YOU ARE NOT GOING OUT OF YOUR MIND.

This is just obsessiveness as you want the wedding and everything else to be perfect and you will sabotage any peace that you have now to make yourself unhappy and miserable. Why? Because everything else is so painful and can't be worked out, you want to at least look perfect. I understand this honey, but you are perfect.

YOU ARE PERFECT AS YOU ARE, JEWEL.

REPEAT TO YOURSELF HONEY, JEWEL, I AM PERFECT AS I AM. I AM ALREADY PERFECT AND I DON'T NEED IMPROVING ON.

Even, if you weren't hon, this is not a problem to worry about over now.

Please, get your fiance to take some photos of you. Smiling. Smiling like you do naturally. If you are having a wedding photographer, get him to take some "before" shots so you can see which are the best poses, angles, expressions. Makes it easier on the day too if the photographer knows how you like to be captured.

THAT IS JUST YOUR NATURAL SMILE. WE DON'T ALL HAVE TOOTHY SMILES, HON. IT DEPENDS ON OUR TEETH TOO.

I want you to take some magazine pictures of the stars and cut them out and you will see that they still look beautiful, even when they don't have a toothy smile. They won't all have a toothy smile. Then compare yours to the stars and I am sure you will see they are just as beautiful, if not more so.

Perhaps you don't have a toothy smile because you are depressed, too and you have not used those muscles for so long!!

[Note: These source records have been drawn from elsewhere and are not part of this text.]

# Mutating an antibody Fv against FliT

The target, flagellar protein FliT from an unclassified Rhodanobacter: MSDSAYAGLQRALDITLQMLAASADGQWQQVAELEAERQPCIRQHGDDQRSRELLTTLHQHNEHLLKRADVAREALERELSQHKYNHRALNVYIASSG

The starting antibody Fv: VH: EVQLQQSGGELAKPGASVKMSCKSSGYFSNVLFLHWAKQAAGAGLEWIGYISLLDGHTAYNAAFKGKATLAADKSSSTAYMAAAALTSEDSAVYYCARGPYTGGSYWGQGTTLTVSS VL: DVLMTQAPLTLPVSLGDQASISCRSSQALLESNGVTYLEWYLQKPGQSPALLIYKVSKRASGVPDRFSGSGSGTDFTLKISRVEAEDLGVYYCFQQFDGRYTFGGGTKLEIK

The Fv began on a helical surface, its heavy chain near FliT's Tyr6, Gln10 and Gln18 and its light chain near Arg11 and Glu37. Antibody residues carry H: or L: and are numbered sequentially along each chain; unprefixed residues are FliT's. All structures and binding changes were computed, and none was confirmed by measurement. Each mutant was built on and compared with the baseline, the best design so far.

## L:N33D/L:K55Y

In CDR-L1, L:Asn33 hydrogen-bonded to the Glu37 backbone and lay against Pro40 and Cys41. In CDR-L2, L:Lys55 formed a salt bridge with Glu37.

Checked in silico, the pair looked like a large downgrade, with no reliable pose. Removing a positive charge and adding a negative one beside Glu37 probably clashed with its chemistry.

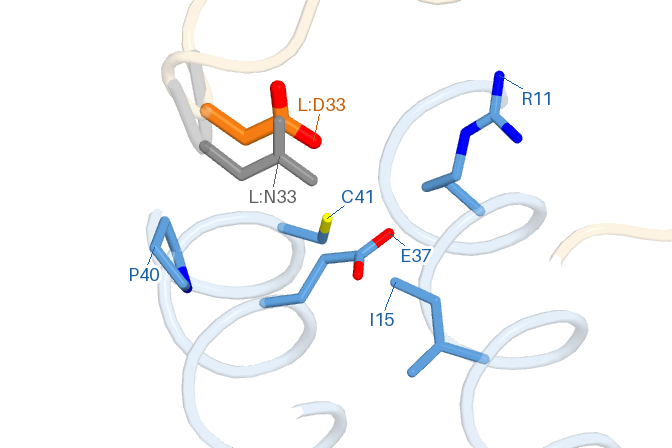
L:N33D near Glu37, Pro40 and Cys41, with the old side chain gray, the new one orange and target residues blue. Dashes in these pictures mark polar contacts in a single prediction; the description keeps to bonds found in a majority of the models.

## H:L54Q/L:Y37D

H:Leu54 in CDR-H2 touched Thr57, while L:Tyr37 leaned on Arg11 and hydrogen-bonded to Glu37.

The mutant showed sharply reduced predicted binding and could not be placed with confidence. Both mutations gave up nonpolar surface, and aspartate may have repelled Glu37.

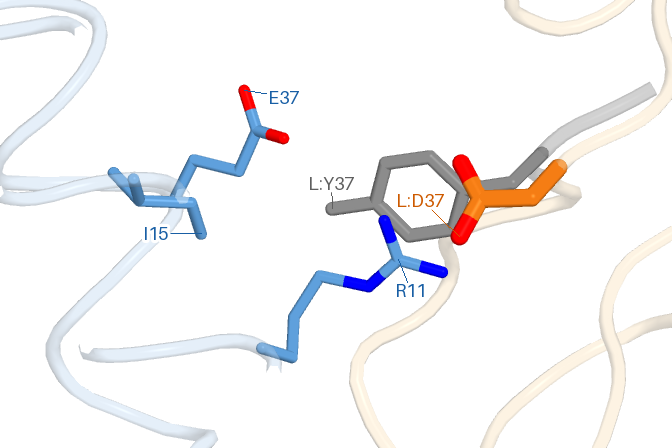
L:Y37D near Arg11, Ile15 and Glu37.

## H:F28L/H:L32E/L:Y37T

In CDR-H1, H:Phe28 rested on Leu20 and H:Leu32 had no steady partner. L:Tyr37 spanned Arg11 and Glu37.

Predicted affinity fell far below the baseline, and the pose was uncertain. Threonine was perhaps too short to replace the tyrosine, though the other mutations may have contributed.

If you are really worried, speak to your dentist. He will tell you if there is something abnormal O.K. I don't know if you are honestly going to have the time or resources now to see a plastic surgeon and this is just added stress you don't need when you should be concentrating on learning to calm and relax yourself!!

PLEASE HONEY, REPEAT TO YOURSELF

I AM JEWEL AND I AM ALREADY PERFECT.